SDSU

Math 121 Calculus for Biology
Spring Semester, 2009
Lab Help

24-Apr-09

San Diego State University


This lab begins with a graphing and derivative problem for which Maple should help. The second question examines the logistic and Gompertz growth models for tumor cells.

Question 1: This problem extends the work that we are doing in class on finding minima and maxima of a function to a more complicated function. You will also find points of inflection. You will want to use Maple to differentiate this function and find values of the extrema. Maple will help to find the points of inflection by taking the second derivative. The Maple commands that you need are listed below (and you may want to review previous help sheets). First, define the function.

> f : = x -> (16-x^2)*exp(-x^2);

Next you should plot the function on the intervals listed to have an idea of what you are examining.

> plot(f(x), x = -10..10);

To find the derivative you type:

> df := diff(f(x), x);

You can simplify the expression by typing either of the following commands.

> simplify(%); factor(%);

To graph the derivative you type

> plot(df, x = -10..10);

To find when the derivative is zero, you first look on the graph to get an approximate idea. Then you type

> xc := fsolve(df = 0, x = 1..10); f(xc);

This second command gives the function value of the maximum or minimum.To find a point of inflection we take the second derivative, simplify it, then set it equal to zero. Finally, we do a function evaluation at the point of inflection.

> sdf := diff(df, x); factor(%);

> xpoi := fsolve(sdf = 0, x = 1..10); f(xpoi);

Question 2: This problem is similar to the earlier problem you worked in lab for a yeast culture. You begin this problem by plotting the data in the second and third and fifth and sixth columns. Use Trendline as you have before to get the best quadratic through the data. Be sure to set the y-intercept equal to zero in the options and watch that you have at least 4 significant figures from the equation. Use that equation to compute equilibria (zero growth), find the vertex (maximum growth), and determine the sum of square errors between the model and the data.

The next part of the problem has you define variables a and b for the Gompertz model. The values you choose are not very sensitive, but taking a = 0.1 and b = 0.2 seems to work fine. You define the sum of square errors between the data and the Gompertz function, then use Solver as you have before to minimize this sum of square errors. You should graph the Gompertz function with about 50 evenly spaced points along the domain of your function (the p values). This is added to the graph from Part a.
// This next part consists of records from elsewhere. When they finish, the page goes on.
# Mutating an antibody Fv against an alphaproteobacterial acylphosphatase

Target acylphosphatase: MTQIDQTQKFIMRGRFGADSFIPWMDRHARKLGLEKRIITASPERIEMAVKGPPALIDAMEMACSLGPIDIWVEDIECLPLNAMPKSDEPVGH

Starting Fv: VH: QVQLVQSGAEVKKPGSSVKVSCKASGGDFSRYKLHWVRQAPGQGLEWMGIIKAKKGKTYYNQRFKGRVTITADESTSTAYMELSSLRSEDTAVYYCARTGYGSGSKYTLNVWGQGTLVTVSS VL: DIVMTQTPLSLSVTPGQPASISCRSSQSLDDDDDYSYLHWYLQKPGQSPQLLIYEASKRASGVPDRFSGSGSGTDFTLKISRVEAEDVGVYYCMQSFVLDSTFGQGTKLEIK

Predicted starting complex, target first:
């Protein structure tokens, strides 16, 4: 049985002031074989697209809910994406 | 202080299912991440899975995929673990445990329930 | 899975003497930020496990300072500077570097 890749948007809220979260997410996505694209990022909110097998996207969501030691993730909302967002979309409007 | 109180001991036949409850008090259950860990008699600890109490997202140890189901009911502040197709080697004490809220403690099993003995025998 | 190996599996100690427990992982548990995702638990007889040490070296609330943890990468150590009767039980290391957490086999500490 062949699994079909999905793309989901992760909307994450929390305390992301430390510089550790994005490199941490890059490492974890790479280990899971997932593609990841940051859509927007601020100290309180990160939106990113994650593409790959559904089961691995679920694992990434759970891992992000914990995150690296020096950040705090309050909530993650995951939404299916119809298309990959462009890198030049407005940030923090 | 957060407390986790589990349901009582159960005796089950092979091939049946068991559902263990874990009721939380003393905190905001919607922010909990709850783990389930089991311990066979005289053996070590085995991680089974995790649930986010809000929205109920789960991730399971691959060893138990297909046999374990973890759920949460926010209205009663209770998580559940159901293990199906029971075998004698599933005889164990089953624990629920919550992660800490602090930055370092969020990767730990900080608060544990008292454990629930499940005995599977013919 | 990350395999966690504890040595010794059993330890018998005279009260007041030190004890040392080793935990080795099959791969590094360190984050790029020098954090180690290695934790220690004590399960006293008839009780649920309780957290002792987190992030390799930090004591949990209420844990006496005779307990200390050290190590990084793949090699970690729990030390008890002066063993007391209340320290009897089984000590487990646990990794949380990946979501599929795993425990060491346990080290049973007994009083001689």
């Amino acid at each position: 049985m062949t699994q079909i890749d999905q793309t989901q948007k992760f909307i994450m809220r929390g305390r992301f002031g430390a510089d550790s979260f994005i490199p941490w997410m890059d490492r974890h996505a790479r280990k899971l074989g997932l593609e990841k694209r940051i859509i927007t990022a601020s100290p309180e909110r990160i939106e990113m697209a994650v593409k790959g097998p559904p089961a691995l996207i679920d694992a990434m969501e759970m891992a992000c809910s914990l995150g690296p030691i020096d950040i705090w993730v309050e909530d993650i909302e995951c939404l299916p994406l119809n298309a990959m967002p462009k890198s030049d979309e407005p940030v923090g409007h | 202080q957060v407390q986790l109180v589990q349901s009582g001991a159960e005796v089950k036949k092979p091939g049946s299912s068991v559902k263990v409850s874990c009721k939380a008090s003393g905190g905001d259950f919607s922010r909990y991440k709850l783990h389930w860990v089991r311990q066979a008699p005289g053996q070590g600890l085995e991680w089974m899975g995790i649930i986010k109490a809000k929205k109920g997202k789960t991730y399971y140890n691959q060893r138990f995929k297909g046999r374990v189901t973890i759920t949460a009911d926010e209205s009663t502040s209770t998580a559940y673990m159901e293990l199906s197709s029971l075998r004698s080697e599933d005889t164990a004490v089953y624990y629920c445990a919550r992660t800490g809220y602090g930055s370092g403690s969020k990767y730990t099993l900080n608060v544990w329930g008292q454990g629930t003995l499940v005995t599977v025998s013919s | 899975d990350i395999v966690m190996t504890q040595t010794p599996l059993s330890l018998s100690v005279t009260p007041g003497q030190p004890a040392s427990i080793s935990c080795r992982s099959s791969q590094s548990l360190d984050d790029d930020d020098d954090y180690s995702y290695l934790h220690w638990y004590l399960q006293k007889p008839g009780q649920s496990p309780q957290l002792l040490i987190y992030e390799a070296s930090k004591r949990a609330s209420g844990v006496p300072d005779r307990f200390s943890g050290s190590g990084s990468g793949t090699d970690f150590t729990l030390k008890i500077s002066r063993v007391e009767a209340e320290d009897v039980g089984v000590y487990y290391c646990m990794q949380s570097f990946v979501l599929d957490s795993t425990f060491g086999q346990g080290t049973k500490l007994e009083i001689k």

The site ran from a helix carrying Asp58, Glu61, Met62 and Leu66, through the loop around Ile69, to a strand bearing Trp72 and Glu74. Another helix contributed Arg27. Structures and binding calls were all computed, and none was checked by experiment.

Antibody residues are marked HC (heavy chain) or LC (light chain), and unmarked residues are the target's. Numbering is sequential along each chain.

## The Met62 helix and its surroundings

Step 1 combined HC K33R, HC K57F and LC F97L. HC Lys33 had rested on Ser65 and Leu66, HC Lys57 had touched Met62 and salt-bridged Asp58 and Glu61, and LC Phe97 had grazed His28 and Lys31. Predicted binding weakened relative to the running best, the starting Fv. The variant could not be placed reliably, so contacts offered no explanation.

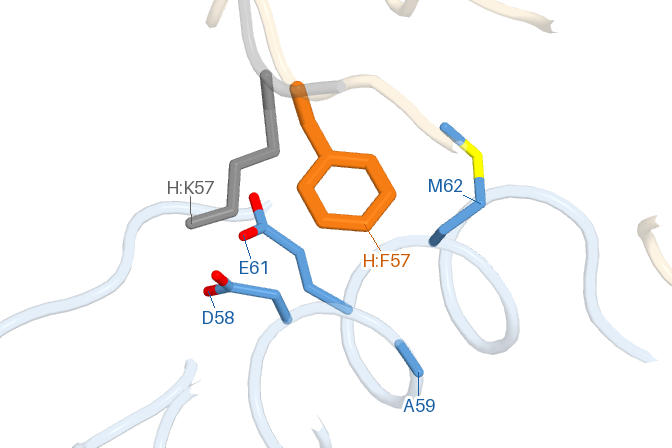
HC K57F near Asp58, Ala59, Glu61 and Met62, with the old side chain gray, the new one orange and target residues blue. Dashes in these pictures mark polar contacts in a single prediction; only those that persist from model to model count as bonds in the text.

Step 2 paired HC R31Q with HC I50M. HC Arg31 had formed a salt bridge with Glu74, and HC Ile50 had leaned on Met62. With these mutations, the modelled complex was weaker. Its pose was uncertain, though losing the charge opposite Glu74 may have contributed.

The last two parts have you simulate the nonlinear discrete dynamical model starting with a variable that you define, p0. Again you find the sum of square errors between the time series data given in the table and the simulation of your model using either the logistic or Gompertz growth function. With Solver you minimize the sum of square errors by only changing p0. The rest of the questions that you need to answer are fairly routine.